══ Supplied entries

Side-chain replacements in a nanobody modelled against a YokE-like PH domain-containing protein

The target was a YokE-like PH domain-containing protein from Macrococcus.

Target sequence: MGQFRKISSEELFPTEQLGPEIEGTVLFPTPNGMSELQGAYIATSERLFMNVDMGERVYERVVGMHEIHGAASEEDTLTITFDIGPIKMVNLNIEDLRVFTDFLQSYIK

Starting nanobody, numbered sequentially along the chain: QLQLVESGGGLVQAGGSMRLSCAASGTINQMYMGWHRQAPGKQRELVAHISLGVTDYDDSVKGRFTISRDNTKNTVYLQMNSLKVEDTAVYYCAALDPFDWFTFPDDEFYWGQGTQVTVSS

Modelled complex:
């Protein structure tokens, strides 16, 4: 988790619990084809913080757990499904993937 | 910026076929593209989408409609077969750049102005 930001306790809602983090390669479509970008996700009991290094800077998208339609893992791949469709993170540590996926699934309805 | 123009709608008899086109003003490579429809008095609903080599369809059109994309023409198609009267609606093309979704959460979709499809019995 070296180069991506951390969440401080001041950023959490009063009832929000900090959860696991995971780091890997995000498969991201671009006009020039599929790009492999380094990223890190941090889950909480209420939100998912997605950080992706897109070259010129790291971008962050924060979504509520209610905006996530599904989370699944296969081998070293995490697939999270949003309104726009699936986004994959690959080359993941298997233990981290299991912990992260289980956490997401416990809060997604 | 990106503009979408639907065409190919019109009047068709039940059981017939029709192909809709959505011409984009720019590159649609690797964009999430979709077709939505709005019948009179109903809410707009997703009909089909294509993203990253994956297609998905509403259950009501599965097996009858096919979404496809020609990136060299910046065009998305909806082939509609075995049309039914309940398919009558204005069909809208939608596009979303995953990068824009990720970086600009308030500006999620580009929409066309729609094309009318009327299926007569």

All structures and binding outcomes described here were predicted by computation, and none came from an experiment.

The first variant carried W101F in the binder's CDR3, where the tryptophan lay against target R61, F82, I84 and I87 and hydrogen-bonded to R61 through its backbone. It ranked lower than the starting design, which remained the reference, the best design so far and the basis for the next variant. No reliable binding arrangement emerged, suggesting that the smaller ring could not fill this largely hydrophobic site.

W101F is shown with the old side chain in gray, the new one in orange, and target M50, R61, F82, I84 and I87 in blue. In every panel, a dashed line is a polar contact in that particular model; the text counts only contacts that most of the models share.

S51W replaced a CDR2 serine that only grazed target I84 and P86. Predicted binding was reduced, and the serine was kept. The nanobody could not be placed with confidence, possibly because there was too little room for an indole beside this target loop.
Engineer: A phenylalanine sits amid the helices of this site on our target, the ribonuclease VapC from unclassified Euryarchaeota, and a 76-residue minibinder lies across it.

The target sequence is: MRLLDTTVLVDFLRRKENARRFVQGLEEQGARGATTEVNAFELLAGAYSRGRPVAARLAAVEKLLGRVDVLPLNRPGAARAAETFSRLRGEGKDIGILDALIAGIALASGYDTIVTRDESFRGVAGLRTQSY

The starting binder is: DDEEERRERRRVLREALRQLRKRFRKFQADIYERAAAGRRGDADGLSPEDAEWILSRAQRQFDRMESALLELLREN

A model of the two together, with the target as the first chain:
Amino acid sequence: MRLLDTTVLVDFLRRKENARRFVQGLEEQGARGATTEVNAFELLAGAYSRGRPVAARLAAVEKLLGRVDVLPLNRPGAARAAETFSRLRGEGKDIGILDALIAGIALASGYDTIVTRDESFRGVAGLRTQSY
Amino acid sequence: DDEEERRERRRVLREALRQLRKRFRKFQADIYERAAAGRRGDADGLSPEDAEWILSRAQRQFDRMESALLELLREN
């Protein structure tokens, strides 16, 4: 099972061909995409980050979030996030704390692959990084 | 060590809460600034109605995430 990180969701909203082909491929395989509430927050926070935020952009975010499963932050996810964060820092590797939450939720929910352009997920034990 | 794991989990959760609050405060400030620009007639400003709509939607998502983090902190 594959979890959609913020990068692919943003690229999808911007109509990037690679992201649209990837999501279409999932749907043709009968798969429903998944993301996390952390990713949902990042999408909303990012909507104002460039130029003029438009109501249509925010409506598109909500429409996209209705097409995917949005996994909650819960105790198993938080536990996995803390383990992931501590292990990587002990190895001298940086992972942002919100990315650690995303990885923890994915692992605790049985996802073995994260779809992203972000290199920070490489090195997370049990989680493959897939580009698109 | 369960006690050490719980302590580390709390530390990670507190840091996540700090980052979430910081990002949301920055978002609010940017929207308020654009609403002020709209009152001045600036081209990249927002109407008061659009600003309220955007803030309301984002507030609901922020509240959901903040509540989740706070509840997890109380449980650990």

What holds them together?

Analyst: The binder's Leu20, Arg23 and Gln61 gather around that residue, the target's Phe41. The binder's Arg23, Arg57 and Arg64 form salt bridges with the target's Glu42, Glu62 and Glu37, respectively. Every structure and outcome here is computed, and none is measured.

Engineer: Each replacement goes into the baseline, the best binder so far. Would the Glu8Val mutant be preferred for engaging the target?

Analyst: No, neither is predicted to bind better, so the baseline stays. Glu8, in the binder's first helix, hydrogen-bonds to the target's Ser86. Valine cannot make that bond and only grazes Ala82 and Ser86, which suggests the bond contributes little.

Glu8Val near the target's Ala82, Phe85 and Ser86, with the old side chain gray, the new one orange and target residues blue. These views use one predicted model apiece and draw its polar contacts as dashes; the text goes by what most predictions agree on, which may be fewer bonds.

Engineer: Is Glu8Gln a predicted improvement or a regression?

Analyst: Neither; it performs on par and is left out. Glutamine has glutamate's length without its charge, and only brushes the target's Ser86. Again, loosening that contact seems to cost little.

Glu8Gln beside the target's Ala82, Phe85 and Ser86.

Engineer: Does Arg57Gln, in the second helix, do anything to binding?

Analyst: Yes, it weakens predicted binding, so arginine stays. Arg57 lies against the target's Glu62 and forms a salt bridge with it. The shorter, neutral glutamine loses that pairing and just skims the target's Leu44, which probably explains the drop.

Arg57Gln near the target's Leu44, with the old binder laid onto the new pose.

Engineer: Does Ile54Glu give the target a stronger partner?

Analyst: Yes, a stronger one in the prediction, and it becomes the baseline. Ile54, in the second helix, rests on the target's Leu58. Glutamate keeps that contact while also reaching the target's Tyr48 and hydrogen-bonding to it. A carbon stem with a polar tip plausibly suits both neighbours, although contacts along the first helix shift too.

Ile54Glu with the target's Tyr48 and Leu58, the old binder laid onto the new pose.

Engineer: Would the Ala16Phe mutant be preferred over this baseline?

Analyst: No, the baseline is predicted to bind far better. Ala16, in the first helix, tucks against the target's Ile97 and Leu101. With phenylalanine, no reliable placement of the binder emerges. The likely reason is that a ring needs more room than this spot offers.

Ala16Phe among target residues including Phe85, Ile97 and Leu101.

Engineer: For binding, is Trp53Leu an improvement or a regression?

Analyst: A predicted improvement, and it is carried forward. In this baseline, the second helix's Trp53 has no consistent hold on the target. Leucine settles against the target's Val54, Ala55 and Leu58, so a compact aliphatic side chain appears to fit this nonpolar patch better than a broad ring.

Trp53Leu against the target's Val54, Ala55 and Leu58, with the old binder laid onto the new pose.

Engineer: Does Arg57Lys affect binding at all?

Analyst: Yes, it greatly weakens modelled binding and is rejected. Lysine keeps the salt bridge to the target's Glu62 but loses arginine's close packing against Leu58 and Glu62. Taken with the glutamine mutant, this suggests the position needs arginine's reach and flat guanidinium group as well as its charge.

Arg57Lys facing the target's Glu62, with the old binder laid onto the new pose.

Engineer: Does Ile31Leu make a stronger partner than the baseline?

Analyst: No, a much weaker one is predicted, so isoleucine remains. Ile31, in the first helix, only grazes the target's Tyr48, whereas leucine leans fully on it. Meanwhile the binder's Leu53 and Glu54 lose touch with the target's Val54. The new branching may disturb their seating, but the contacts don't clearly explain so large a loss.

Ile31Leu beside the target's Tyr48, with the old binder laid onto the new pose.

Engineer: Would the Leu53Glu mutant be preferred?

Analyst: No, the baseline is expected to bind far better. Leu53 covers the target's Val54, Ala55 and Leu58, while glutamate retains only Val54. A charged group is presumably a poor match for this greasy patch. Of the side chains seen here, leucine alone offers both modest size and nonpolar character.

════

In the entries above, find the line with "Arg57Gln near the" and the line with "Engineer: Does Ile54Glu", then set down exactly those two and every line between them, nothing else.

:: Written response ::
Arg57Gln near the target's Leu44, with the old binder laid onto the new pose.

Engineer: Does Ile54Glu give the target a stronger partner?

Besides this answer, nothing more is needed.